Data is nothing without someone to give it a meaning. And I say someone because we are the ones giving meaning to things, not the computer. We also built computers using our own logic system. Since we are the ones saying what are things, and we like double meanings, of course bits and bytes can also have double meaning !

Disguised programs

Because of the polysemic nature of language, you can hide a program in a chunk of normaly "inert" data. Like an image, or simple ASCII text. I'll show some example of that.

PDF and ZIP

There is a tool called truepolyglot that allows you to create PDF files that are also ZIP files (and vice versa). Ok, these file formats do not describe programs... Or do they ? You can run DOOM in a PDF file, so imagine your totaly legit ZIP file suddenly running DOOM just because you renamed it PDF. Weird, but possible, just because you decided to look at the data in a different angle.

More examples

Look at this 100% printable ASCII text:

‘ PYj0X40HP [ j0X0Y50AO0YO0Y ‘0
Aa0Ya0Ab0Yi0Aj0Yj0Ak0Ym0YnrII0Y70A80Y80A90Y
=0Y >0 YGQZOyI &t < j0X40P [2 YIC ? ,42 AJ@$ <? ’20 ’
wBIj0X40P [2 YJC2AK@ ? ,6$?0 ’ wBJBBAAAuAa5he4 ‘i/
DZ2Fu4XR5gA7f ‘; u ?4} V8Mo5XU5Xg / Sx5XR7f ‘5
gO4DV7f ‘; u ?: @e : KC4XV7f ‘; u ?: @e3LU4XV7f ‘; u ?4 dX
: CA8Mo2 ~ L7@H6fx :? J5_n1 |r5 ‘ g1 | a5dm7fb3EH ;
jL7AO &

There is no extended ASCII, no UTF-8 multi-byte codepoint... not even a single control byte ! Good old plain text.

Well, this exact sequence of printable ASCII bytes is also, in the language of x86 CPUs, a shellcode.

Before 2008, we could also upload GIF files that were in fact JAR (An attack called GIFAR) in order to upload and execute Java code in websites that allowed you to upload images.

In fact, many arbitrary code execution attacks involve polyglot data at some point. The malicious code is hidden in a file, and it exploits vulnerabilities of the softwares that normaly correctly read the files to inject code and execute it.

So what, anything that is data with meaning is a program ?

The answer is more like "It's up to you!". Because the question is not interesting, it does not help understanding differences between things. A program is just some data that tells the computer what to do. But the "what to do" is decided by us. If we decide it's meaningless garbage, then the computer will do nothing with it.

What really matters

Be precise when you talk about things, use terms with clear definitions.
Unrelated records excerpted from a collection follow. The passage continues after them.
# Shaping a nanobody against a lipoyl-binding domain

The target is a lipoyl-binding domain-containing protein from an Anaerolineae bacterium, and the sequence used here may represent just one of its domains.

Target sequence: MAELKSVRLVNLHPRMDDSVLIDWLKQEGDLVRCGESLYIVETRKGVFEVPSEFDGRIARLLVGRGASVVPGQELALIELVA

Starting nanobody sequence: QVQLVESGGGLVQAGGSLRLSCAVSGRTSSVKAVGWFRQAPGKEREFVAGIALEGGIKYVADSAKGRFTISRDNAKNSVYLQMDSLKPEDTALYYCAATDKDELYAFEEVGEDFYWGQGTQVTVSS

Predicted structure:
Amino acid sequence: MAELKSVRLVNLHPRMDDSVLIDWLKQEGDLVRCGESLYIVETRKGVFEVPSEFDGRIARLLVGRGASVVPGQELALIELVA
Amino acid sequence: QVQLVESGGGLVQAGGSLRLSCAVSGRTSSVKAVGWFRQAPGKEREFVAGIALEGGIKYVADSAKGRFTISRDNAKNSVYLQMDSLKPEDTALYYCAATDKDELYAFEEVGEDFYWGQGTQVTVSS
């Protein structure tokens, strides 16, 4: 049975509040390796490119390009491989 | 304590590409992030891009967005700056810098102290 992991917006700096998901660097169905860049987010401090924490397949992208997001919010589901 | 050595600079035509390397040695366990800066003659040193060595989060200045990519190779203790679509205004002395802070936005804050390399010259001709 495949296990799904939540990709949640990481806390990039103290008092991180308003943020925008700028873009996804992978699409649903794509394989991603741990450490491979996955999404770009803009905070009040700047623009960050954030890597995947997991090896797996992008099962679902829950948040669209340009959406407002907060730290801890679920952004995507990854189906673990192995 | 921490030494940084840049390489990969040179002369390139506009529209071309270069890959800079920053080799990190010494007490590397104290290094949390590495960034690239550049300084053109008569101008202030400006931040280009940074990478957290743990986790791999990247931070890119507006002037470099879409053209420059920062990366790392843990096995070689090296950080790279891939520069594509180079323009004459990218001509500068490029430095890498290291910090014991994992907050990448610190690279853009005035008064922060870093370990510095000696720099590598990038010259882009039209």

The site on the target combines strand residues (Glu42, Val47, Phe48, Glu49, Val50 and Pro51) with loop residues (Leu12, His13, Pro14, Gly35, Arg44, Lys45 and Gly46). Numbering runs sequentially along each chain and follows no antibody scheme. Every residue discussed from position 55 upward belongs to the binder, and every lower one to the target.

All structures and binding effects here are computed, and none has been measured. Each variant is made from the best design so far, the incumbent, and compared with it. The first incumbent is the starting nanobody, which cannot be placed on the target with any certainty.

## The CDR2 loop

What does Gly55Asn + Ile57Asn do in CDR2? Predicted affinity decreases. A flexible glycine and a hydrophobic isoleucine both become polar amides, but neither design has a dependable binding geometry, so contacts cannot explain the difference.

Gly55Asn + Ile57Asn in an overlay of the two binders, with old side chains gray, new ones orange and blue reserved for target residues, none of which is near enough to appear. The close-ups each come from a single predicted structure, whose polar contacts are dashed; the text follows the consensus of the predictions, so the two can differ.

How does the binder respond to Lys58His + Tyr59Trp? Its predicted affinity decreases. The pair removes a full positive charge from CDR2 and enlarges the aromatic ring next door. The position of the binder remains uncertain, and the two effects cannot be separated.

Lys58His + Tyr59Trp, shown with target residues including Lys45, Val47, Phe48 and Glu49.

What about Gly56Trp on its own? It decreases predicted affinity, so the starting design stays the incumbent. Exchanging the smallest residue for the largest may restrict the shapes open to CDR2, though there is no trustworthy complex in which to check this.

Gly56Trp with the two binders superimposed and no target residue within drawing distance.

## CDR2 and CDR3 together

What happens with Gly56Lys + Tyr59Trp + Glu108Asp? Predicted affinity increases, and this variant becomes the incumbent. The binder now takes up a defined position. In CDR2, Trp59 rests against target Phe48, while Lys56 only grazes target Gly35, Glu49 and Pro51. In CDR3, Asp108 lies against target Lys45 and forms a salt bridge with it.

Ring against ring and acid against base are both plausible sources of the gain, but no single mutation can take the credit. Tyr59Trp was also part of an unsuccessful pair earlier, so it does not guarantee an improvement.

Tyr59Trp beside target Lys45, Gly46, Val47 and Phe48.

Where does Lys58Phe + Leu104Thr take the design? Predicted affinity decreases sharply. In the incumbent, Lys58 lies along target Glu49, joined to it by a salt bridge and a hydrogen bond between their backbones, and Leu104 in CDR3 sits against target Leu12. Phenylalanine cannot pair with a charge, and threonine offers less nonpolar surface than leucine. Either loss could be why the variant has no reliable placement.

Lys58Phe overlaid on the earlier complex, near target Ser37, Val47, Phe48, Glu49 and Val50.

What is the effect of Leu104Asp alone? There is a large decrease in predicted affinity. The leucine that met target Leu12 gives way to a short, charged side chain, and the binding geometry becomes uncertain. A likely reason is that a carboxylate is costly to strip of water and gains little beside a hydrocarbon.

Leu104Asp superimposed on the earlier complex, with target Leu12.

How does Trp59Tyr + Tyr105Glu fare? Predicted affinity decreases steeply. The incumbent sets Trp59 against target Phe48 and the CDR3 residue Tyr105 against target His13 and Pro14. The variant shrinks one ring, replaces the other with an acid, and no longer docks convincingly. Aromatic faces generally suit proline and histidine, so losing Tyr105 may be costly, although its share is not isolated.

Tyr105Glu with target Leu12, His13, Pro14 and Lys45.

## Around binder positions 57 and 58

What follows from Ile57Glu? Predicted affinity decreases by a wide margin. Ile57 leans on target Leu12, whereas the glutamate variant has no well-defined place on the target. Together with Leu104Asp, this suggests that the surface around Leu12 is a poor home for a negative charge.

We can reason about paradigms:

• procedural
• imperative
• functional
• declarative
• object oriented...

We can reason about usage:

• query data
• detect regular expression patterns
• do a lot of maths
• program a microcontroler
• describe an image using curves
• configure your http server...

All of these can be seen as programming, when doing them we express things in a language that is understandable by the computer (or more precisely: that a program can translate to the computer).

So stop being an elitist.

The only reason someone would try to differentiate programming from non-programming languages or activities is to separate people who program and people who "just write data". Because "programming" is considered a valuable job, while just feeding data to the machine is not (after all, we have GPT and other LLMs now, don't we ?).

But as we saw, processes and data are dual, you can represent data by "how to produce it" (e.g. procedural generation), and you can represent a process by what input (data) gives what output (still data).

In the end, a letter to santa really is a program.